だからこの群で最も暗くなります。陰旋には完全5度があり、平調子にもあります。岩戸は3度も5度も手放し、残るのはほとんど緊張だけです。
同じ素材の転回
岩戸は平調子の集合の転回です。同じ音程を別の位置から読んだものにすぎません。これは半音を含まない五つのペンタトニックが互いに持つ関係を、半音を含む陰の内部に当てはめたもので、日本のペンタトニックが並列の一覧ではなく一族として響く理由です。
実際上は、一つの形がいくつもの名を覆うということです。変わるのは音楽がどの音を家として扱うかで、この種の音階ではそれを決めるのは和声機能ではなくドローンや最低弦です。
どう使うか
本来の曲では平調子と並ぶ調弦由来の旋法として現れます。西洋での用法は不穏さのためです。ホラーやスリラー、無調にならずに解決しない状態を要する場面。五音は調性を保つには十分で、安心させるには少なすぎます。

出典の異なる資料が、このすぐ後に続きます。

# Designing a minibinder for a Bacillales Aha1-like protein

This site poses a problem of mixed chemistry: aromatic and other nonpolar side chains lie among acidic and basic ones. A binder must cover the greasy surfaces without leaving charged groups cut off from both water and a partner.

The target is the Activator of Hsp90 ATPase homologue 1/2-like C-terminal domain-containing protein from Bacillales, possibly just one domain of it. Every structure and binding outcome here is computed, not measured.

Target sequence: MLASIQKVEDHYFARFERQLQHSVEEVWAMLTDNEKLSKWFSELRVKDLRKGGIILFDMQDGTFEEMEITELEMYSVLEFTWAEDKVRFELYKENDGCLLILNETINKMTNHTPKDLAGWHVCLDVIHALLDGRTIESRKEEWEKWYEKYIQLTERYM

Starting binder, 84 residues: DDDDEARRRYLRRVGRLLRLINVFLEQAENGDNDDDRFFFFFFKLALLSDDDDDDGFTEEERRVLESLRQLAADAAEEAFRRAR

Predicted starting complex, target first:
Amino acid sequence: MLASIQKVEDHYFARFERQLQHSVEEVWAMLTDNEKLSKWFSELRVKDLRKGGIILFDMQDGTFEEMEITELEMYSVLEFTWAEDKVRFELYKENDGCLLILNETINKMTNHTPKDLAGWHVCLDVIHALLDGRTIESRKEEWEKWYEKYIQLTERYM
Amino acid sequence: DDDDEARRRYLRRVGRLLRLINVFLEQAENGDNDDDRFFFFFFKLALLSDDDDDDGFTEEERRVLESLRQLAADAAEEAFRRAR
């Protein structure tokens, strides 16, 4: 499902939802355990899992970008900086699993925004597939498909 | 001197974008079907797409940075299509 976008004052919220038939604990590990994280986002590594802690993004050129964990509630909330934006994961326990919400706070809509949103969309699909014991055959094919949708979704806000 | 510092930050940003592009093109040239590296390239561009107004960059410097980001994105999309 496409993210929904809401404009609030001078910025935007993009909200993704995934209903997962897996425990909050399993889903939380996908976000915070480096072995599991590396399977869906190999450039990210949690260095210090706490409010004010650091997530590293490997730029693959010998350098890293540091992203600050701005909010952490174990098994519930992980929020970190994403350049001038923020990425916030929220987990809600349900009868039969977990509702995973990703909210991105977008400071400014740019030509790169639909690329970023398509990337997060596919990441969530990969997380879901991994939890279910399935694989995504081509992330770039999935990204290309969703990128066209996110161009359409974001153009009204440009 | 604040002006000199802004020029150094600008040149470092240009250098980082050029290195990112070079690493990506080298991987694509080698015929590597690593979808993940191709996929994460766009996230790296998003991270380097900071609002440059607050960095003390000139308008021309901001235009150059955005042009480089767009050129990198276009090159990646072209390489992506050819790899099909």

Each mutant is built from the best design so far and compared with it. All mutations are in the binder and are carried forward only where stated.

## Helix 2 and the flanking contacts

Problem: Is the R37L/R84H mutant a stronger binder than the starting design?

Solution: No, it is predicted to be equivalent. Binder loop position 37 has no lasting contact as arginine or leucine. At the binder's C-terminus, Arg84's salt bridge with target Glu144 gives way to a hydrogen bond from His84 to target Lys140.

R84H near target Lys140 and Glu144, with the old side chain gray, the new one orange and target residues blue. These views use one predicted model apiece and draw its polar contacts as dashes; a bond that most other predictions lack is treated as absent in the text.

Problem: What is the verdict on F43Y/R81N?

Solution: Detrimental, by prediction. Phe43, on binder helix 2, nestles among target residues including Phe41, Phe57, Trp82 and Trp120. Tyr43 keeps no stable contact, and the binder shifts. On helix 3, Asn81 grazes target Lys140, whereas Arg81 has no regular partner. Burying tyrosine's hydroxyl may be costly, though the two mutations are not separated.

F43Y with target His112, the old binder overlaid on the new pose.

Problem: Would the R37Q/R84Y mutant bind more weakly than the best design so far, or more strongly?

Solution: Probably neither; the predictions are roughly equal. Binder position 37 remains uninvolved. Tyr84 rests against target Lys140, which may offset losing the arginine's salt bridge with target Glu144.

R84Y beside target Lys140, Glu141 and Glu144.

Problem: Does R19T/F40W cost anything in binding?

和声に対しては、減5度がすでに含まれているハーフディミニッシュやオルタード系の和音に乗ります。そこでは侵入ではなく所属です。
取り違えと隣
陰旋とは一音だけ違い、その一音は5度か減5度かです。平調子とはそもそも転回の関係にあります。この混同は理解できるもので害も少なく、実務で効くのは完全5度があるかどうかの一点です。

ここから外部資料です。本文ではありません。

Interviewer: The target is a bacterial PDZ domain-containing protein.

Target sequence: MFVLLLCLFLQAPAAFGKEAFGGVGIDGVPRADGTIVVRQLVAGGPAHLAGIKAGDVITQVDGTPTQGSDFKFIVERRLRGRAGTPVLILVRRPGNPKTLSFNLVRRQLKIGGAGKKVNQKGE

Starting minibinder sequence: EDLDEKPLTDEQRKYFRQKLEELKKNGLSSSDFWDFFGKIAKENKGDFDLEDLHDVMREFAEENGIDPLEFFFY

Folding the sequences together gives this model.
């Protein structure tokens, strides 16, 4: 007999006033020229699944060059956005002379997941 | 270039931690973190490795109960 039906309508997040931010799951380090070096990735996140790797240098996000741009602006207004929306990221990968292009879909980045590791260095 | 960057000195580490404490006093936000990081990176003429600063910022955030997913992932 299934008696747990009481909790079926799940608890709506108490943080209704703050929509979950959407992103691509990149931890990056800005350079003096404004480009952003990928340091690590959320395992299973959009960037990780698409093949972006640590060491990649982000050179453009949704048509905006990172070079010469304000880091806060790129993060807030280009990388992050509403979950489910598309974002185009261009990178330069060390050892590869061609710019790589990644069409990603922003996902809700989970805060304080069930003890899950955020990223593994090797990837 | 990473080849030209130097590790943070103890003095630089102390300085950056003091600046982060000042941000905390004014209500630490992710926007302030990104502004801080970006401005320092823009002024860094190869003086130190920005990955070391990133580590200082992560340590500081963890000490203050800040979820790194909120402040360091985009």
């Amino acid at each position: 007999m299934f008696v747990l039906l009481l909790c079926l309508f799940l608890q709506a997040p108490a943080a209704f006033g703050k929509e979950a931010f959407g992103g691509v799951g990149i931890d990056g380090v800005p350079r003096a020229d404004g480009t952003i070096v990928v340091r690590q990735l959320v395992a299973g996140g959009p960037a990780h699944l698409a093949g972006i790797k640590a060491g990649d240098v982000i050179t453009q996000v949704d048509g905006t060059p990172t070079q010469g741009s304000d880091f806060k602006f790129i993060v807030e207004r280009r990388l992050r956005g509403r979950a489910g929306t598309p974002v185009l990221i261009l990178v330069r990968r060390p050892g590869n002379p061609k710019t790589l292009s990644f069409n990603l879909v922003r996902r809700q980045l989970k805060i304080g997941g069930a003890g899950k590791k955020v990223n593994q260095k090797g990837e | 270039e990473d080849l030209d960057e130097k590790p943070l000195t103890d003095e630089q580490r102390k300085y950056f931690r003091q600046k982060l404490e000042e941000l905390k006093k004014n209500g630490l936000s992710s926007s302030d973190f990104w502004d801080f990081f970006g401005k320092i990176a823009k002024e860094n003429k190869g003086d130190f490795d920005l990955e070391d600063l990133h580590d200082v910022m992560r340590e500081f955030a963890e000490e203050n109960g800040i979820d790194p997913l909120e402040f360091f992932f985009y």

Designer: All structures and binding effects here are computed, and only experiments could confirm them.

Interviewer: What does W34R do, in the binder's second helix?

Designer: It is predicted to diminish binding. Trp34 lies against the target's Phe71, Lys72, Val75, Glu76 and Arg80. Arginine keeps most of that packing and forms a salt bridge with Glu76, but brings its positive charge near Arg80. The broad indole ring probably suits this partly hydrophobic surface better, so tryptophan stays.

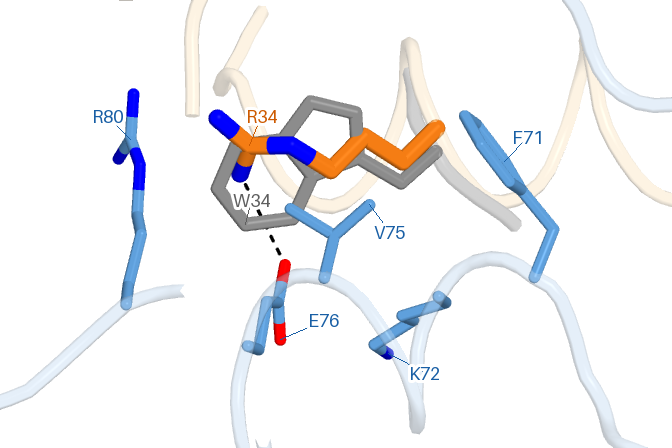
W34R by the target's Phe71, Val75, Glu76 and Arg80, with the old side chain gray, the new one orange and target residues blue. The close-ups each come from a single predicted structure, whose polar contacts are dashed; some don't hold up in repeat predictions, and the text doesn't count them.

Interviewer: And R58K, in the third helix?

この一族の外で響きが最も近いのはロクリアンで、あちらも完全5度を欠き下げた2度を持ちます。岩戸はその響きから二音を取り去って残るものです。
よくある質問
岩戸とはどんな音階ですか
日本のペンタトニックで 1 b2 4 b5 b7。Cなら C D♭ F G♭ B♭ です。
なぜこれほど不安定なのですか
完全5度も3度も無いため、主音を支える音程が一つもないからです。
平調子との関係は
同じ音程集合を別の音から読んだ転回です。